I’m sorry I simply cannot comprehend a grown man, in control of his faculties adding a “girlfriend” to the deed no matter how “serious” the relationship is. It boggles the imagination. If they breakup he is so screwed.
In DC (where I am) I believe you pay no tax when you add your spouse to the deed but you pay the usual recordation tax (2% I believe) otherwise, just like it was a sale. But yeah, I agree these people sound like they don’t have a clue. In any case they’d need some serious legal advice.
It’s easy. Deeds simply convey property interests, commonly referred to as ‘ownership’. The owner of the property simply executes a deed (Warranty, Grant, or Quitclaim, usually) to another person, thereby transferring some degree of ownership to the other person. Using your example, the BF would execute a deed transferring whatever ownership rights he wants his GF to have from himself (as the individual owner) to “BF and GF” in whatever manner they choose to hold title.
The deed needs to describe explicitly two things: the degree of title that is conveyed by the deed, and the property for which title is being conveyed.
If you know what you’re doing, you can get the appropriate deed form from any stationery store, fill it out yourself, and record it. The only cost will be whatever the local recorder charges - a simple phone call to the recorder will confirm the fee structure.

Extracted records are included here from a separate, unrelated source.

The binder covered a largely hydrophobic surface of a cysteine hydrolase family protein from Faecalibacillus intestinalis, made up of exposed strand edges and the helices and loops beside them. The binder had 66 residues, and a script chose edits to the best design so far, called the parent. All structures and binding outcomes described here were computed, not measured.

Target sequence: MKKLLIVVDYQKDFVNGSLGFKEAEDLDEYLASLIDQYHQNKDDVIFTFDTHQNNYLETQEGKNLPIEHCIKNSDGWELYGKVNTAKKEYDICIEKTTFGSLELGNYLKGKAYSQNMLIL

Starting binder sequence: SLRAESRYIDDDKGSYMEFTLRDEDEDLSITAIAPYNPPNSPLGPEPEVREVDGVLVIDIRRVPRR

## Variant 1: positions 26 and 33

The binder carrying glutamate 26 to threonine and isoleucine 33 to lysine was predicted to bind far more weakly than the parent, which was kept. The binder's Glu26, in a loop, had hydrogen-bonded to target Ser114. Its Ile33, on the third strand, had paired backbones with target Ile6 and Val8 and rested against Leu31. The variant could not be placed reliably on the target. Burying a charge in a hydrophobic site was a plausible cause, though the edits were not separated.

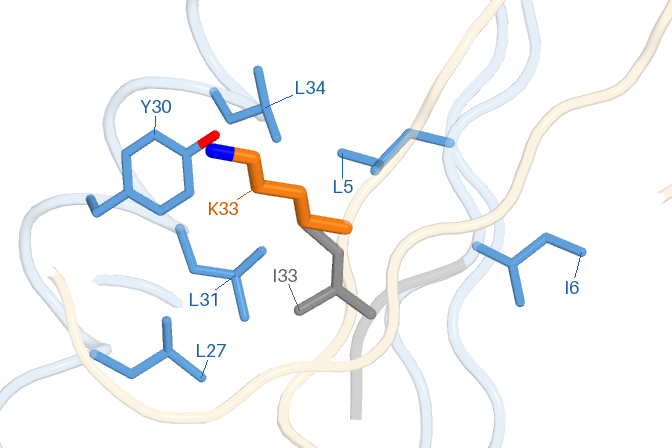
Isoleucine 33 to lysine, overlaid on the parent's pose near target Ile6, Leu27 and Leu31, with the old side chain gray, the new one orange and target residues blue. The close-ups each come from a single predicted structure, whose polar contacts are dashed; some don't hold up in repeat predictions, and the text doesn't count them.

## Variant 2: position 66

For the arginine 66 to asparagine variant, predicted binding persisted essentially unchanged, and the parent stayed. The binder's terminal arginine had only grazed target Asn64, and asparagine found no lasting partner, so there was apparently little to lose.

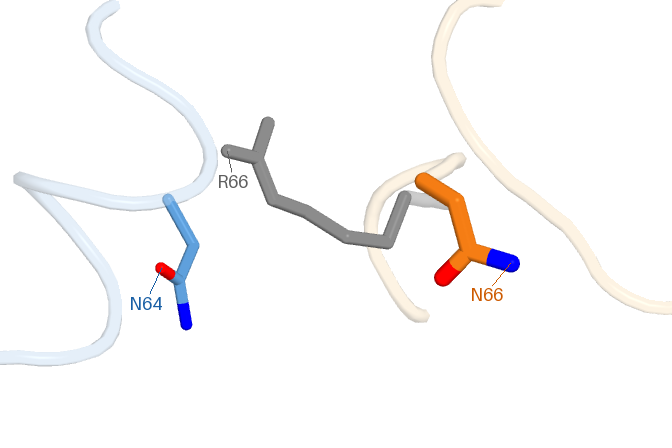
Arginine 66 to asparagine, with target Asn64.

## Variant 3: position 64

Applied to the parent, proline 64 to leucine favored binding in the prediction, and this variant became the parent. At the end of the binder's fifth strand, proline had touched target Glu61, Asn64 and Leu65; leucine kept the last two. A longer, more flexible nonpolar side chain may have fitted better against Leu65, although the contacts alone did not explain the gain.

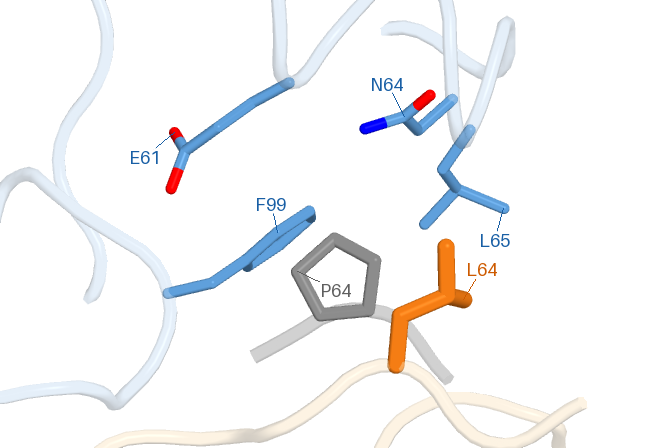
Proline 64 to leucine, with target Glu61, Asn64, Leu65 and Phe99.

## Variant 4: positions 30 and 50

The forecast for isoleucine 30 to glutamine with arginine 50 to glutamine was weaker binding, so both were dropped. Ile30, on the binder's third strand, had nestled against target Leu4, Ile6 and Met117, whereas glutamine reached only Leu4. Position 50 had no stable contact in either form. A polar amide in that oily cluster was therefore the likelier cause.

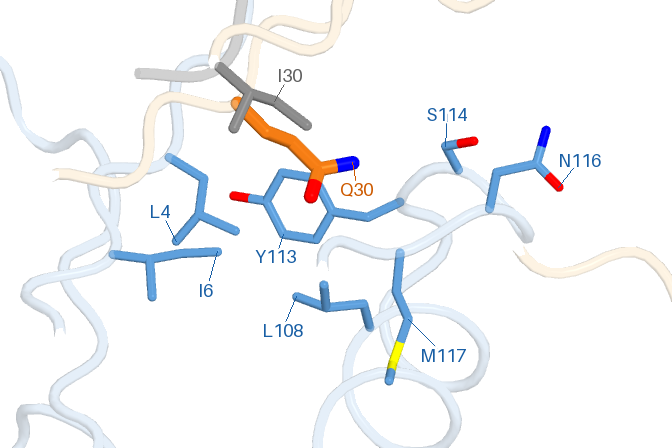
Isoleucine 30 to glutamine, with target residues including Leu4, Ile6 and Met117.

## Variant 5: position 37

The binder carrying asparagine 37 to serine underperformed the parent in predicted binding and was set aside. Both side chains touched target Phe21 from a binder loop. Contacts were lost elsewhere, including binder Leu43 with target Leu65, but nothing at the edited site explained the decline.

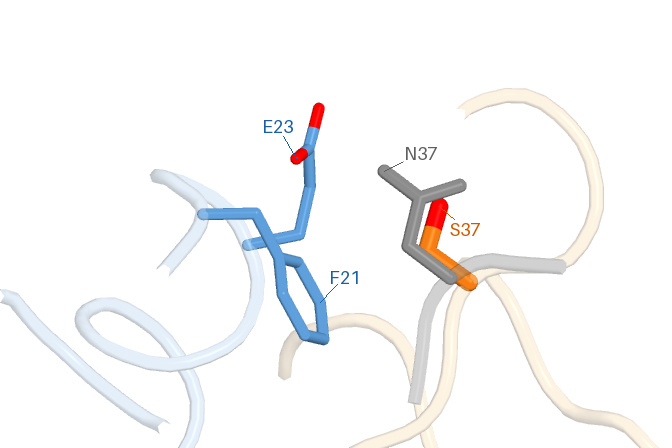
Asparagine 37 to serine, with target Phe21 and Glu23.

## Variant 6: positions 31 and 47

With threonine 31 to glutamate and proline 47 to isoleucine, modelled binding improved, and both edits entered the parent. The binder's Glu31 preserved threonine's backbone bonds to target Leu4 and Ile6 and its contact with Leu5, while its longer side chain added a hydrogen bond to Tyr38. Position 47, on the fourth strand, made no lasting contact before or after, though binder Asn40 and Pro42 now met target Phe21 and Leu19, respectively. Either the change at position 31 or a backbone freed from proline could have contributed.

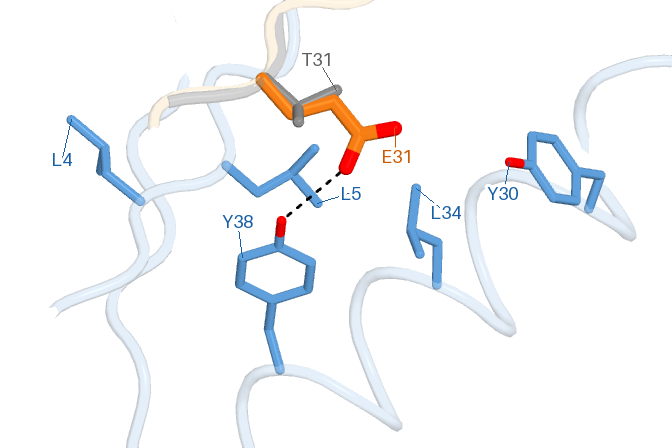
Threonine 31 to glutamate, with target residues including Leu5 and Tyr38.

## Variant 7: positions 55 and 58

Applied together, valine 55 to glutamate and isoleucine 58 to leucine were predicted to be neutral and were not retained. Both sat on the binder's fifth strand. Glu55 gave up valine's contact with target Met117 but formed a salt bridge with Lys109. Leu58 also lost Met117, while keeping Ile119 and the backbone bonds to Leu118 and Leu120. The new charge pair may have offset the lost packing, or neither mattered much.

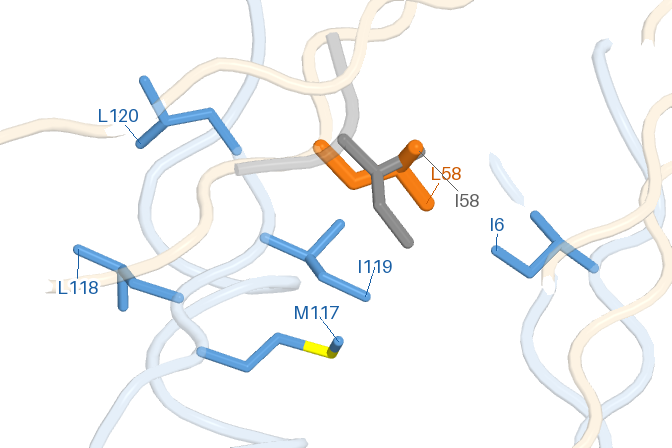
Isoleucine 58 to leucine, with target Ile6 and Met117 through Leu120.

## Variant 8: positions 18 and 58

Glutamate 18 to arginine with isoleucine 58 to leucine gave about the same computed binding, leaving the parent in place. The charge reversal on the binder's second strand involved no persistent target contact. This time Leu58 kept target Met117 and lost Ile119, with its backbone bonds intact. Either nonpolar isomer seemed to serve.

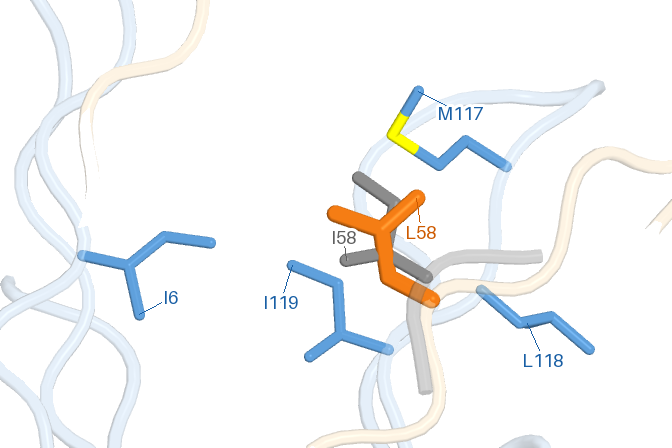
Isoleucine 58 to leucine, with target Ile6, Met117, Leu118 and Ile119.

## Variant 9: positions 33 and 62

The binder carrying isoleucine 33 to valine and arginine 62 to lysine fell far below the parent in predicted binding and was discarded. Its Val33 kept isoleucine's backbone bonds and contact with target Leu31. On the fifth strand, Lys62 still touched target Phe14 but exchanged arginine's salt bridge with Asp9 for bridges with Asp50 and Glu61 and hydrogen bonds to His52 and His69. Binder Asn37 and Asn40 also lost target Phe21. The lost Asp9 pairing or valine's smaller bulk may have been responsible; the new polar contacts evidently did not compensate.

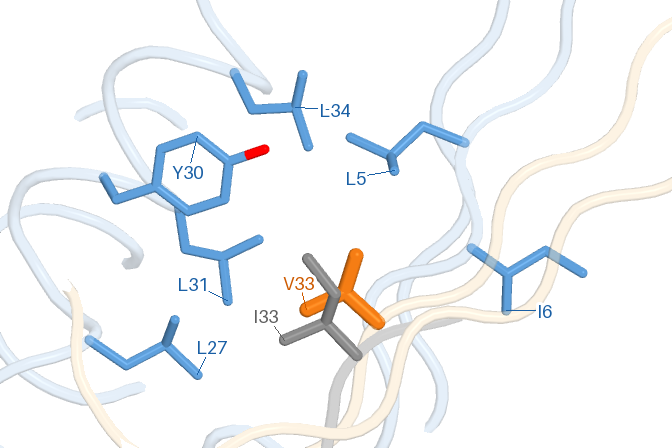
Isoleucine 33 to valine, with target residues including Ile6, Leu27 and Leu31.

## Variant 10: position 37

You haven’t asked whether the Teeming Millions think this is a good idea, so I won’t answer that question.
Good News:
In Connecticut (where I practice real estate law) preparing a quit claim deed to modify title is cheap and easy. It shouldn’t run more than a hundred bucks. You also need to prepare state and maybe local conveyance tax forms to be filed with the deed (whether there is money changing hands or not).
Bad News:
The real problems lie in determining whether it’s a good idea. There can be Gift Tax consequences (giving the girl friend half of a hundred thousand dollar house for free is a fifty thousand dollar gift). If she pays for it there will probably be some sort of conveyance tax (there are two in this state). Conveying an interest in the property to a non-spouse can be a default under the “Due on Sale” clause in the mortgage and cause the lender to call the note and foreclose. Changing ownership may also cause an owner’s title insurance policy to terminate or reduce coverage.
All owners have to execute mortgages. If the girl friend has bad credit, giving her an interest could mean that future mortgage applications might be rejected. Also, her interest in the property would be subject to claims by her creditors. Better make sure she doesn’t owe big bucks (or have a big judgment outstanding). If she gets in a car accident and gets hit for big money damages her interest is up for grabs. (Does she have a big limit auto policy? You better check).

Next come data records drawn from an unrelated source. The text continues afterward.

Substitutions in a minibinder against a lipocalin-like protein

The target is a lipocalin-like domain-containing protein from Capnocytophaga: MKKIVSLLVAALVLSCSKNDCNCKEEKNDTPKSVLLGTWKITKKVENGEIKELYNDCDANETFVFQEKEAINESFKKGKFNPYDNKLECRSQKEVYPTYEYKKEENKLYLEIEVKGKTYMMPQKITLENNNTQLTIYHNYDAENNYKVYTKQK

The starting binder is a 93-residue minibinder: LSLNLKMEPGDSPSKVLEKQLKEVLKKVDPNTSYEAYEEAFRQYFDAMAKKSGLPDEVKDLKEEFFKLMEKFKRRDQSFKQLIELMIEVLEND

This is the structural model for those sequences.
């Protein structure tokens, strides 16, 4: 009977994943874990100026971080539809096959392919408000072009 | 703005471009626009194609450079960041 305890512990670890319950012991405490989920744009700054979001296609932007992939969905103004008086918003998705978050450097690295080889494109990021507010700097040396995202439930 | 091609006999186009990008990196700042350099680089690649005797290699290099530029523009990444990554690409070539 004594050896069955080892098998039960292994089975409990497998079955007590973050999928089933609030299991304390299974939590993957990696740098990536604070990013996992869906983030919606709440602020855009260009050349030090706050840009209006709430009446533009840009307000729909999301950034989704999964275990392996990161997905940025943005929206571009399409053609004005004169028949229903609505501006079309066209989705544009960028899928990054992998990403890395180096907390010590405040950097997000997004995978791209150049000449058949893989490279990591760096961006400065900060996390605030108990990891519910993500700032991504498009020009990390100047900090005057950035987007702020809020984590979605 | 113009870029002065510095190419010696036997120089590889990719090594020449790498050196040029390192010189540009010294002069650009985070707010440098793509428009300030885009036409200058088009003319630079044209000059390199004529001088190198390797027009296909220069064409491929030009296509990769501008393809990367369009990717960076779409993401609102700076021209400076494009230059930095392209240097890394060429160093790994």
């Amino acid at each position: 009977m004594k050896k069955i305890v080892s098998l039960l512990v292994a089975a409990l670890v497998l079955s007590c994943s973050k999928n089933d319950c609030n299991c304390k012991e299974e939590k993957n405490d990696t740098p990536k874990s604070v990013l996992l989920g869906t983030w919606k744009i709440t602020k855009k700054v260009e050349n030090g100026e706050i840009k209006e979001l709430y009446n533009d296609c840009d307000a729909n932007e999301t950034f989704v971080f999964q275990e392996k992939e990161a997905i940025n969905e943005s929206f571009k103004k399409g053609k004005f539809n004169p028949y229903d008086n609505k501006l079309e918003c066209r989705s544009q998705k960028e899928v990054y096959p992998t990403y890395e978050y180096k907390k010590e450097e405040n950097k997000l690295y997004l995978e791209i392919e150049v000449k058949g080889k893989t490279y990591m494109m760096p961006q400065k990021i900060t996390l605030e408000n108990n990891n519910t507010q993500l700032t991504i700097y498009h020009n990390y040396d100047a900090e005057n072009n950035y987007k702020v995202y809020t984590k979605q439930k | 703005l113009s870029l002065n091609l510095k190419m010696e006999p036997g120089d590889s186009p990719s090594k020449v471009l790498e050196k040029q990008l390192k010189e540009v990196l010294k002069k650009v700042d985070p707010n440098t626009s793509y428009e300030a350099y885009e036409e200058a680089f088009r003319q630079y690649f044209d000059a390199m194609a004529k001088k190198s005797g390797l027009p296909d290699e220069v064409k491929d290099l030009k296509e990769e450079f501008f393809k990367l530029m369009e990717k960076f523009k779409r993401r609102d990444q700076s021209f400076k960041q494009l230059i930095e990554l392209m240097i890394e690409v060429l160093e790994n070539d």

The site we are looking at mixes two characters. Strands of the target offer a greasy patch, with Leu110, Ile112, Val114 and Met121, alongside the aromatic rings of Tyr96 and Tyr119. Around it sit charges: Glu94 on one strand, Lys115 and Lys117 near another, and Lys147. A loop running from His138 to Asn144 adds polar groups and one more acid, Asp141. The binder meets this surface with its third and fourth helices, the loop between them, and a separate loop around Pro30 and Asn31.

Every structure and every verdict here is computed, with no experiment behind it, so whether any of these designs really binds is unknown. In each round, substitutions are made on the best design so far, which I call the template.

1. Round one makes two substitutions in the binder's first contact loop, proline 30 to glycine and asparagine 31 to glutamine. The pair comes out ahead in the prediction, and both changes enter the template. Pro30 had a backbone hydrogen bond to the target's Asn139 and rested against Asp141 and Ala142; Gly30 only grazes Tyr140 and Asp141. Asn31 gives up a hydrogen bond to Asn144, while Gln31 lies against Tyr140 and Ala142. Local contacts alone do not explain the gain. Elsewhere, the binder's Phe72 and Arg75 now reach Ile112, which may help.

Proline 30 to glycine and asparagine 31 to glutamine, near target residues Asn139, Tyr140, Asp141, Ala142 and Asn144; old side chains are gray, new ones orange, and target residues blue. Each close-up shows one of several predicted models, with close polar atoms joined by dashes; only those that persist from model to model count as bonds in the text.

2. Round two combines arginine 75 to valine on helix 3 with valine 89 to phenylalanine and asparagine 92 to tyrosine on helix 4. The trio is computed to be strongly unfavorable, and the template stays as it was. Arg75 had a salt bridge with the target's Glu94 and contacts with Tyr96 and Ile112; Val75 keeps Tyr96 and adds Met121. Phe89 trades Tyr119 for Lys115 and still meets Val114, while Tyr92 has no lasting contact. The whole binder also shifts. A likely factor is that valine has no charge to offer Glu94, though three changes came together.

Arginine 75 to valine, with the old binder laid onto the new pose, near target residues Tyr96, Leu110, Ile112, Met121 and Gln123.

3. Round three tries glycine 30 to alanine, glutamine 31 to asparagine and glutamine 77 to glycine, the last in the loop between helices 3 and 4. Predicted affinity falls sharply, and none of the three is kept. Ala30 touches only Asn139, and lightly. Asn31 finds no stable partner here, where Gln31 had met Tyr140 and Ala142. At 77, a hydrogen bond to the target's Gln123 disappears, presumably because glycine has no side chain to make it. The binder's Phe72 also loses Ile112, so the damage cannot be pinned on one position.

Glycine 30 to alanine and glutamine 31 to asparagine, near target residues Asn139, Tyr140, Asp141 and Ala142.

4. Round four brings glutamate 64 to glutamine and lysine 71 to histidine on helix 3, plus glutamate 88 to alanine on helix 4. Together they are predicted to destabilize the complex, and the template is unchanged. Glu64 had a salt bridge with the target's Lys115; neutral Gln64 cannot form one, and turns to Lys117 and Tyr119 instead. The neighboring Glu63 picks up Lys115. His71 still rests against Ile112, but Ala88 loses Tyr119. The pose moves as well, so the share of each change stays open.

And, of course, when the relationship goes down the plumbing there will be a battle over who gets what and what happens to the house. Either owner can go to court and petition for a court ordered sale…even if the other owner doesn’t want to sell and even if the sale will bring only a fraction of the real value of the property.
Conclusion:
Changing title status is easy. Whether it’s a good idea is much more complicated. Get some professional legal advice, or, as we say in the trade, pay me now or pay me (more) later.
Excellent reply, JBenz. (Especially on the title insurance issue, which 9 out of 10 lawyers would have missed.)
I didn’t want to clutter up the o.p. with the issue of whether this is a good move or not – I agree it’s a dumb move; to make matters worse, gf has a townhouse and she’s selling it. Okay, they’re in their forties, in love, and are reasonably mature, but so what; if the relationship goes sour…
Oh well, I don’t tell her how to run her life. I’ll pass on the info re the deed. Thanks.